Records —
┌──
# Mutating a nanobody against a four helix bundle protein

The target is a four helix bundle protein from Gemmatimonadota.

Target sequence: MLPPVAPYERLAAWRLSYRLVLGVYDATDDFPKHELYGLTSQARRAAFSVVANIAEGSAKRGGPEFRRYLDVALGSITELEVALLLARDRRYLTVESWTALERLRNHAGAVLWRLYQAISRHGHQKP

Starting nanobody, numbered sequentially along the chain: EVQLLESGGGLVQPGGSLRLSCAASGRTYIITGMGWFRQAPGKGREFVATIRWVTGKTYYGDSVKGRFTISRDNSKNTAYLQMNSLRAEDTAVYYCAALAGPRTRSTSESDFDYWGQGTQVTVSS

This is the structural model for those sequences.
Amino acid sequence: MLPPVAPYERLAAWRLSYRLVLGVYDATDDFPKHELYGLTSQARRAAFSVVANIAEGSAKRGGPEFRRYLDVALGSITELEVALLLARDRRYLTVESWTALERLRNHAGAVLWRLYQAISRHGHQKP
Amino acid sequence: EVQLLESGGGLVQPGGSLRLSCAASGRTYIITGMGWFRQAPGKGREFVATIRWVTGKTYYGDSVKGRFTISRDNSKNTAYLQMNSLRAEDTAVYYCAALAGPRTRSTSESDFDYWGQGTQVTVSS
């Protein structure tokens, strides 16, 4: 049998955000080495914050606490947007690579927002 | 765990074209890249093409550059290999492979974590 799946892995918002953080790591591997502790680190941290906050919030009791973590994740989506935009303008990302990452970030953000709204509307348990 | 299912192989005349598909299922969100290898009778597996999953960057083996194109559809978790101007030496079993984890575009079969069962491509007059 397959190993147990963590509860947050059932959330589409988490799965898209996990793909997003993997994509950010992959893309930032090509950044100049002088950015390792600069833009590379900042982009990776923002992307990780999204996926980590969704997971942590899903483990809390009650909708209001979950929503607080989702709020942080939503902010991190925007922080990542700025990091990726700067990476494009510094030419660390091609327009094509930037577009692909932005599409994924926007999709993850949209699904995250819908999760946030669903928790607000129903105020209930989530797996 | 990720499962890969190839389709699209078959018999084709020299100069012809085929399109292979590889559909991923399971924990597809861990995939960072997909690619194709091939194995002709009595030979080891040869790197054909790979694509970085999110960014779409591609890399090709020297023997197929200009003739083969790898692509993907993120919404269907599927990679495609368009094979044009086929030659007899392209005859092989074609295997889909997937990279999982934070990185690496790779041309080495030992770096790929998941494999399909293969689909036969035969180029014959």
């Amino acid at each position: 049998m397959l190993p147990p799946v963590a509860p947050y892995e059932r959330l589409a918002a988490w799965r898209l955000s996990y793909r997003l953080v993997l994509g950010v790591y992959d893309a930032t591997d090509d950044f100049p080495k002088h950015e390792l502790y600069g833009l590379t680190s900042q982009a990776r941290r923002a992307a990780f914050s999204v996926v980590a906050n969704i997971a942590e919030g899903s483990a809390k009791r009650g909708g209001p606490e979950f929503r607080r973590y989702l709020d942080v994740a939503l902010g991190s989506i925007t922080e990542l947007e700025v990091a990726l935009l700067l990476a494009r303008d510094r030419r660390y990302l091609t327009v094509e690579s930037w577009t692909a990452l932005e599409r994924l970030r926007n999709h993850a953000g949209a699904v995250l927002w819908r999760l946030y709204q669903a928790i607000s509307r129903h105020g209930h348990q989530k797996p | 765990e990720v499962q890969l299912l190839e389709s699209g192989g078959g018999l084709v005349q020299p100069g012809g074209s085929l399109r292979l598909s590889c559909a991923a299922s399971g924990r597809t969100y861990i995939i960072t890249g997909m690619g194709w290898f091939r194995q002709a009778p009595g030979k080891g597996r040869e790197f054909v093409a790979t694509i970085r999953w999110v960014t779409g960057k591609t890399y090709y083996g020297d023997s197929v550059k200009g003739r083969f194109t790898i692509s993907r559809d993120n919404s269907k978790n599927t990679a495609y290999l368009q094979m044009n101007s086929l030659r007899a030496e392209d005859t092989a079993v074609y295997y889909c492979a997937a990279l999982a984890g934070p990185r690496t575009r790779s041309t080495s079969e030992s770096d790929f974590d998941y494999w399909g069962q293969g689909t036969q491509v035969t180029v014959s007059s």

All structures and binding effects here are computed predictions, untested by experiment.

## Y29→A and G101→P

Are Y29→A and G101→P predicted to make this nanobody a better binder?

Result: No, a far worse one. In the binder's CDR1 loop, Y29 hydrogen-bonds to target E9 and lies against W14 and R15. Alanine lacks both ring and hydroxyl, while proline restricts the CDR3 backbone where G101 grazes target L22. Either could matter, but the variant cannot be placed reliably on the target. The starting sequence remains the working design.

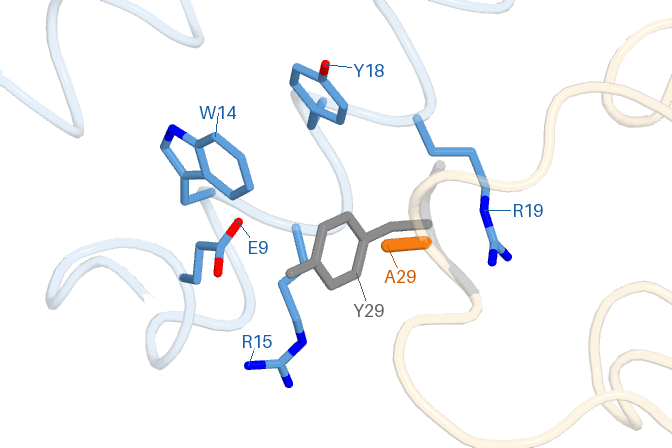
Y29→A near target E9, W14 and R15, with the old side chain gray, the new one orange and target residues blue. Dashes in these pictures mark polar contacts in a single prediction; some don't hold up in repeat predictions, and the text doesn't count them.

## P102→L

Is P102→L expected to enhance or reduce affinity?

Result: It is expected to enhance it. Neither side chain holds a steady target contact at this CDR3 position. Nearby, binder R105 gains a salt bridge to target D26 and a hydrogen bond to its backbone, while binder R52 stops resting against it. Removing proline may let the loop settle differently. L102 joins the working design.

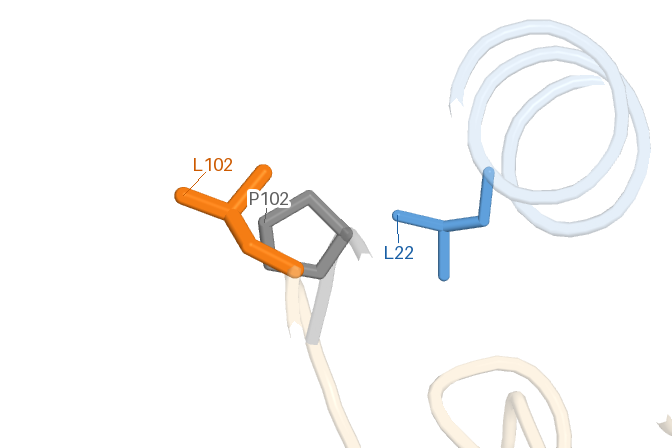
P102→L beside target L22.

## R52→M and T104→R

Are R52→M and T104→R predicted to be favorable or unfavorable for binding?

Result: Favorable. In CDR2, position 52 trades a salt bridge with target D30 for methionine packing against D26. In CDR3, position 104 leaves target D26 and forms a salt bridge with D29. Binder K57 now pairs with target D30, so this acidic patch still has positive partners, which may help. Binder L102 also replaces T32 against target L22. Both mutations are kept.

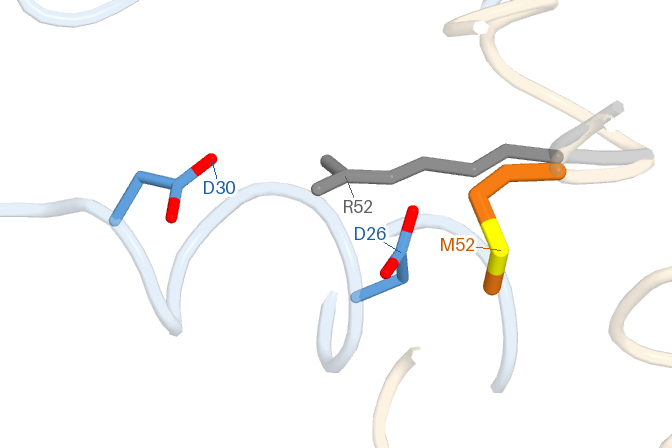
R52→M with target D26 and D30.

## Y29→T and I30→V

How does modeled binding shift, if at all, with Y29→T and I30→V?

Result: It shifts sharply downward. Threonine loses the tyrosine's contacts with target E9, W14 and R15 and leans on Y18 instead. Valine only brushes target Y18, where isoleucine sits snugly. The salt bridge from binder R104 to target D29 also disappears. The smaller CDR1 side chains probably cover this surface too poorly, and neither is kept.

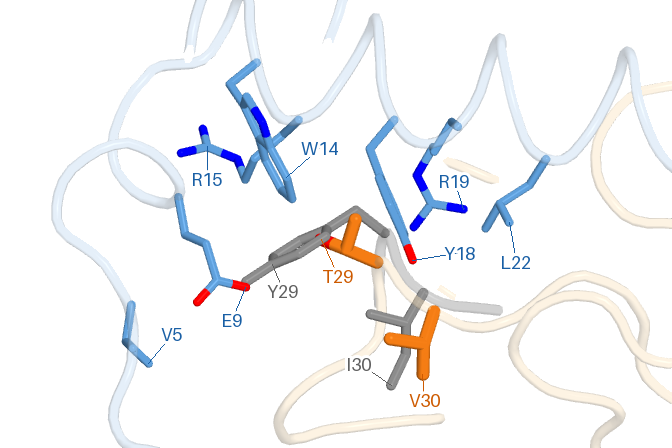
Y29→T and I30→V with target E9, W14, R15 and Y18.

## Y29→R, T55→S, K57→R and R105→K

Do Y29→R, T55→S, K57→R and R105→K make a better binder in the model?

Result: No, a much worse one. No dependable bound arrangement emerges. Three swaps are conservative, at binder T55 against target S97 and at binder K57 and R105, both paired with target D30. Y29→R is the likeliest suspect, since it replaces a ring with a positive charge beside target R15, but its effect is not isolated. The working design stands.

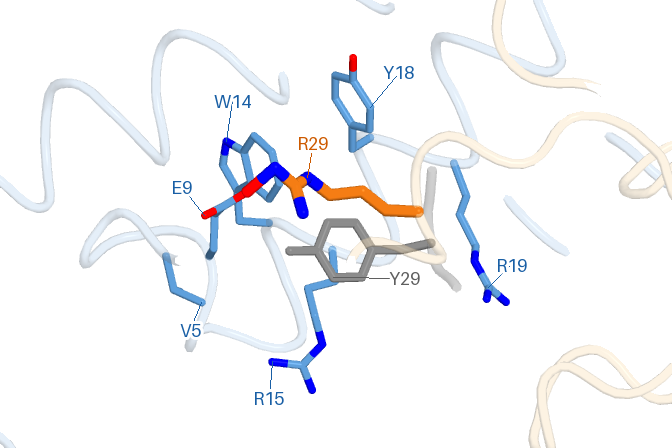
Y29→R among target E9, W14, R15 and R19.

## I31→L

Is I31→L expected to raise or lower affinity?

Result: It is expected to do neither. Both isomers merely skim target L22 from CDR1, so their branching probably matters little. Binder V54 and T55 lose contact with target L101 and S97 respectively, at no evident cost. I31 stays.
└──
Problem description — Only the text of the records belongs in your answer, repeated exactly; the pictures stay out.

Solved exercise —
# Mutating a nanobody against a four helix bundle protein

The target is a four helix bundle protein from Gemmatimonadota.

Target sequence: MLPPVAPYERLAAWRLSYRLVLGVYDATDDFPKHELYGLTSQARRAAFSVVANIAEGSAKRGGPEFRRYLDVALGSITELEVALLLARDRRYLTVESWTALERLRNHAGAVLWRLYQAISRHGHQKP

Starting nanobody, numbered sequentially along the chain: EVQLLESGGGLVQPGGSLRLSCAASGRTYIITGMGWFRQAPGKGREFVATIRWVTGKTYYGDSVKGRFTISRDNSKNTAYLQMNSLRAEDTAVYYCAALAGPRTRSTSESDFDYWGQGTQVTVSS

This is the structural model for those sequences.
Amino acid sequence: MLPPVAPYERLAAWRLSYRLVLGVYDATDDFPKHELYGLTSQARRAAFSVVANIAEGSAKRGGPEFRRYLDVALGSITELEVALLLARDRRYLTVESWTALERLRNHAGAVLWRLYQAISRHGHQKP
Amino acid sequence: EVQLLESGGGLVQPGGSLRLSCAASGRTYIITGMGWFRQAPGKGREFVATIRWVTGKTYYGDSVKGRFTISRDNSKNTAYLQMNSLRAEDTAVYYCAALAGPRTRSTSESDFDYWGQGTQVTVSS
């Protein structure tokens, strides 16, 4: 049998955000080495914050606490947007690579927002 | 765990074209890249093409550059290999492979974590 799946892995918002953080790591591997502790680190941290906050919030009791973590994740989506935009303008990302990452970030953000709204509307348990 | 299912192989005349598909299922969100290898009778597996999953960057083996194109559809978790101007030496079993984890575009079969069962491509007059 397959190993147990963590509860947050059932959330589409988490799965898209996990793909997003993997994509950010992959893309930032090509950044100049002088950015390792600069833009590379900042982009990776923002992307990780999204996926980590969704997971942590899903483990809390009650909708209001979950929503607080989702709020942080939503902010991190925007922080990542700025990091990726700067990476494009510094030419660390091609327009094509930037577009692909932005599409994924926007999709993850949209699904995250819908999760946030669903928790607000129903105020209930989530797996 | 990720499962890969190839389709699209078959018999084709020299100069012809085929399109292979590889559909991923399971924990597809861990995939960072997909690619194709091939194995002709009595030979080891040869790197054909790979694509970085999110960014779409591609890399090709020297023997197929200009003739083969790898692509993907993120919404269907599927990679495609368009094979044009086929030659007899392209005859092989074609295997889909997937990279999982934070990185690496790779041309080495030992770096790929998941494999399909293969689909036969035969180029014959």
């Amino acid at each position: 049998m397959l190993p147990p799946v963590a509860p947050y892995e059932r959330l589409a918002a988490w799965r898209l955000s996990y793909r997003l953080v993997l994509g950010v790591y992959d893309a930032t591997d090509d950044f100049p080495k002088h950015e390792l502790y600069g833009l590379t680190s900042q982009a990776r941290r923002a992307a990780f914050s999204v996926v980590a906050n969704i997971a942590e919030g899903s483990a809390k009791r009650g909708g209001p606490e979950f929503r607080r973590y989702l709020d942080v994740a939503l902010g991190s989506i925007t922080e990542l947007e700025v990091a990726l935009l700067l990476a494009r303008d510094r030419r660390y990302l091609t327009v094509e690579s930037w577009t692909a990452l932005e599409r994924l970030r926007n999709h993850a953000g949209a699904v995250l927002w819908r999760l946030y709204q669903a928790i607000s509307r129903h105020g209930h348990q989530k797996p | 765990e990720v499962q890969l299912l190839e389709s699209g192989g078959g018999l084709v005349q020299p100069g012809g074209s085929l399109r292979l598909s590889c559909a991923a299922s399971g924990r597809t969100y861990i995939i960072t890249g997909m690619g194709w290898f091939r194995q002709a009778p009595g030979k080891g597996r040869e790197f054909v093409a790979t694509i970085r999953w999110v960014t779409g960057k591609t890399y090709y083996g020297d023997s197929v550059k200009g003739r083969f194109t790898i692509s993907r559809d993120n919404s269907k978790n599927t990679a495609y290999l368009q094979m044009n101007s086929l030659r007899a030496e392209d005859t092989a079993v074609y295997y889909c492979a997937a990279l999982a984890g934070p990185r690496t575009r790779s041309t080495s079969e030992s770096d790929f974590d998941y494999w399909g069962q293969g689909t036969q491509v035969t180029v014959s007059s």

All structures and binding effects here are computed predictions, untested by experiment.

## Y29→A and G101→P

Are Y29→A and G101→P predicted to make this nanobody a better binder?

Result: No, a far worse one. In the binder's CDR1 loop, Y29 hydrogen-bonds to target E9 and lies against W14 and R15. Alanine lacks both ring and hydroxyl, while proline restricts the CDR3 backbone where G101 grazes target L22. Either could matter, but the variant cannot be placed reliably on the target. The starting sequence remains the working design.

Y29→A near target E9, W14 and R15, with the old side chain gray, the new one orange and target residues blue. Dashes in these pictures mark polar contacts in a single prediction; some don't hold up in repeat predictions, and the text doesn't count them.

## P102→L

Is P102→L expected to enhance or reduce affinity?

Result: It is expected to enhance it. Neither side chain holds a steady target contact at this CDR3 position. Nearby, binder R105 gains a salt bridge to target D26 and a hydrogen bond to its backbone, while binder R52 stops resting against it. Removing proline may let the loop settle differently. L102 joins the working design.

P102→L beside target L22.

## R52→M and T104→R

Are R52→M and T104→R predicted to be favorable or unfavorable for binding?

Result: Favorable. In CDR2, position 52 trades a salt bridge with target D30 for methionine packing against D26. In CDR3, position 104 leaves target D26 and forms a salt bridge with D29. Binder K57 now pairs with target D30, so this acidic patch still has positive partners, which may help. Binder L102 also replaces T32 against target L22. Both mutations are kept.

R52→M with target D26 and D30.

## Y29→T and I30→V

How does modeled binding shift, if at all, with Y29→T and I30→V?

Result: It shifts sharply downward. Threonine loses the tyrosine's contacts with target E9, W14 and R15 and leans on Y18 instead. Valine only brushes target Y18, where isoleucine sits snugly. The salt bridge from binder R104 to target D29 also disappears. The smaller CDR1 side chains probably cover this surface too poorly, and neither is kept.

Y29→T and I30→V with target E9, W14, R15 and Y18.

## Y29→R, T55→S, K57→R and R105→K

Do Y29→R, T55→S, K57→R and R105→K make a better binder in the model?

Result: No, a much worse one. No dependable bound arrangement emerges. Three swaps are conservative, at binder T55 against target S97 and at binder K57 and R105, both paired with target D30. Y29→R is the likeliest suspect, since it replaces a ring with a positive charge beside target R15, but its effect is not isolated. The working design stands.

Y29→R among target E9, W14, R15 and R19.

## I31→L

Is I31→L expected to raise or lower affinity?

Result: It is expected to do neither. Both isomers merely skim target L22 from CDR1, so their branching probably matters little. Binder V54 and T55 lose contact with target L101 and S97 respectively, at no evident cost. I31 stays.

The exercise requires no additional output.